Tunga criou um universo próprio em obras nas quais cruzava o componente surrealista com a vida cotidiana, como em Semeando sereias (1987), ação em que dialoga com uma cópia de sua cabeça decapitada diante do mar. Também levou a performance às últimas consequências, criou uma gramática própria e uma maneira de interagir com o contexto diferente, abrindo um novo espaço para a prática da arte de ação no Brasil. A maior parte de sua criação não é composta de objetos, mas de sensações e experiências.

Esse caráter excêntrico que cultivou durante toda sua carreira não foi incompatível com a proximidade do espectador e do estudante de arte.
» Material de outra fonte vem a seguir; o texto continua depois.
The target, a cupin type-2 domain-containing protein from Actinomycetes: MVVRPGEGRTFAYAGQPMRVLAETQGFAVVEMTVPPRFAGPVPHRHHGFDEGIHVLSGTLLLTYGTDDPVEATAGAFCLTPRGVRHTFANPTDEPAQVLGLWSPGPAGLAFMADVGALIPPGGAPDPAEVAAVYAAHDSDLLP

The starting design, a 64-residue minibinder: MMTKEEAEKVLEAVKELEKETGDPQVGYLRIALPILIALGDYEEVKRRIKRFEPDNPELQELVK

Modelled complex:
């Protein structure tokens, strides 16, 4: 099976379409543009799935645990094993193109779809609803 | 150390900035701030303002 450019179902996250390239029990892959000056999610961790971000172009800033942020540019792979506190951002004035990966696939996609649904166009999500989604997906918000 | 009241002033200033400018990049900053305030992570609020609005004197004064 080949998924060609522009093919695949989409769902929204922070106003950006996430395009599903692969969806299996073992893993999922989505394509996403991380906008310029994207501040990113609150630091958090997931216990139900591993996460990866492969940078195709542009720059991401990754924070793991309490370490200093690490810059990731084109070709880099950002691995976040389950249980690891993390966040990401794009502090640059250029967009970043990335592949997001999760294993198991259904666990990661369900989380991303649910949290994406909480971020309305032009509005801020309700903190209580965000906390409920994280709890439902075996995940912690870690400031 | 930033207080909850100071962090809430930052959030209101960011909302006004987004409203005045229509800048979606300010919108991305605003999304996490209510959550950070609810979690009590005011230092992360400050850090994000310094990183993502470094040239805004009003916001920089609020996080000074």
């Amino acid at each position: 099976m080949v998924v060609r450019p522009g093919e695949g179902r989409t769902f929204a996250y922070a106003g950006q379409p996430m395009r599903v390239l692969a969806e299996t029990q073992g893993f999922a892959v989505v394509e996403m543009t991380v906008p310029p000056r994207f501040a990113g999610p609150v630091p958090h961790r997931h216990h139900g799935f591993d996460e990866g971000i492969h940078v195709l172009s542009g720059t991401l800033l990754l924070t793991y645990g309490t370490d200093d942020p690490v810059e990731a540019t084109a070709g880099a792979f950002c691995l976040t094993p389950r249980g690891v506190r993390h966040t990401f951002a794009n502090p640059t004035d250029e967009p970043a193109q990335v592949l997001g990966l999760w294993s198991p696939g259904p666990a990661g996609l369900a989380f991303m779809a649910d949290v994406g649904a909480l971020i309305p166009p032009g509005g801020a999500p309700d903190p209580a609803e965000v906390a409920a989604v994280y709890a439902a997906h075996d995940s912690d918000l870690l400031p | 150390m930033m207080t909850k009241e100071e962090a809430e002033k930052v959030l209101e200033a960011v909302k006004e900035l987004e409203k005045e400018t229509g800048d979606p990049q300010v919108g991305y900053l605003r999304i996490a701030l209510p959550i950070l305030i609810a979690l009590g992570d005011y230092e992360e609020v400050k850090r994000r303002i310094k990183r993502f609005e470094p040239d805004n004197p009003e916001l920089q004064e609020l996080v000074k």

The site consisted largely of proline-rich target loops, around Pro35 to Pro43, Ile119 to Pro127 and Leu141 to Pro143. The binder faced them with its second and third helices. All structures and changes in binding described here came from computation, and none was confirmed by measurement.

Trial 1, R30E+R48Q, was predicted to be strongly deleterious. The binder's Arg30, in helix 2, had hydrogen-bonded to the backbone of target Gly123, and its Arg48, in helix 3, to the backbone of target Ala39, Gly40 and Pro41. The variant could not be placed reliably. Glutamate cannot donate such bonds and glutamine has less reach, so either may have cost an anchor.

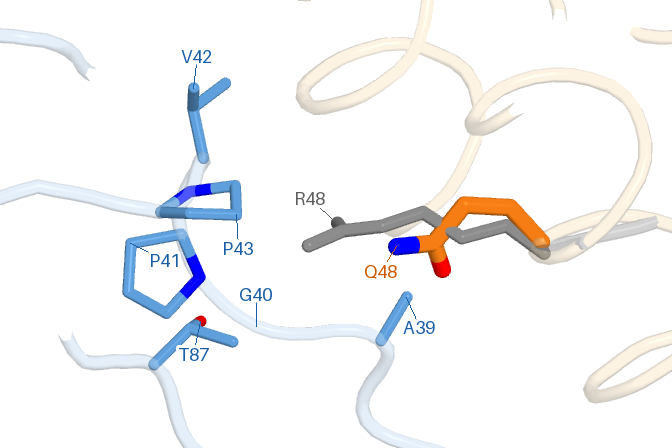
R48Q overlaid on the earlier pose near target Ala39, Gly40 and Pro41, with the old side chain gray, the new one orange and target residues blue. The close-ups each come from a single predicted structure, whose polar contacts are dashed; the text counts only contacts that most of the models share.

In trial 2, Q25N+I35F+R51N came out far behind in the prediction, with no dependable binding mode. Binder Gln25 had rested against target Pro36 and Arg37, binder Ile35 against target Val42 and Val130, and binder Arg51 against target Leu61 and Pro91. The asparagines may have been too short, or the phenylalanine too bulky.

Sua capacidade de oratória e seu discurso cativante ajudaram o visitante a adentrar o mundo de sonhos que ele tecia através do mágico, o sugerido e o estimulante. Até naquelas propostas de maior carga erótica (muitas de suas performances eram interpretadas por atrizes e modelos, que sempre o acompanhavam) a atmosfera na qual conseguia envolver seus trabalhos os transformava em inocentes brincadeiras infantis.

Essa inclinação para o lúdico o levou a propor ao empresário Bernardo Paz, no início dos anos 80, um parque de diversão das artes, no qual se conjugasse a ideia de museu com a de parque infantil. O Centro de Arte Contemporânea Inhotim, em Brumadinho, um dos grandes espaços culturais do país, se tornou realidade, abrigando obras públicas e instalações de grande formato.

Tunga foi o primeiro artista do Brasil a abrir espaços no exterior até então impensáveis para a criação brasileira. Desde participações em bienais, como a de Veneza (1995), Havana (1994) e a Documenta de Kassel (1997), até a instalação monumental, À Luz de Dois Mundos, com a qual se tornou o primeiro artista contemporâneo do mundo a expor no Museu do Louvre, em 2006.

Em 1981, concebeu a obra Ão. A gravação em vídeo em um túnel circular que é percorrido em loop, tendo ao fundo a canção Night and Day cantada por Frank Sinatra. Talvez, uma alegoria da vida. Ou pode ser que fosse da morte. Antônio José de Barros Carvalho abandonou este mundo na última segunda-feira, 6 de junho, aos 64 anos, vítima de câncer. Mas o universo Tunga, permanece.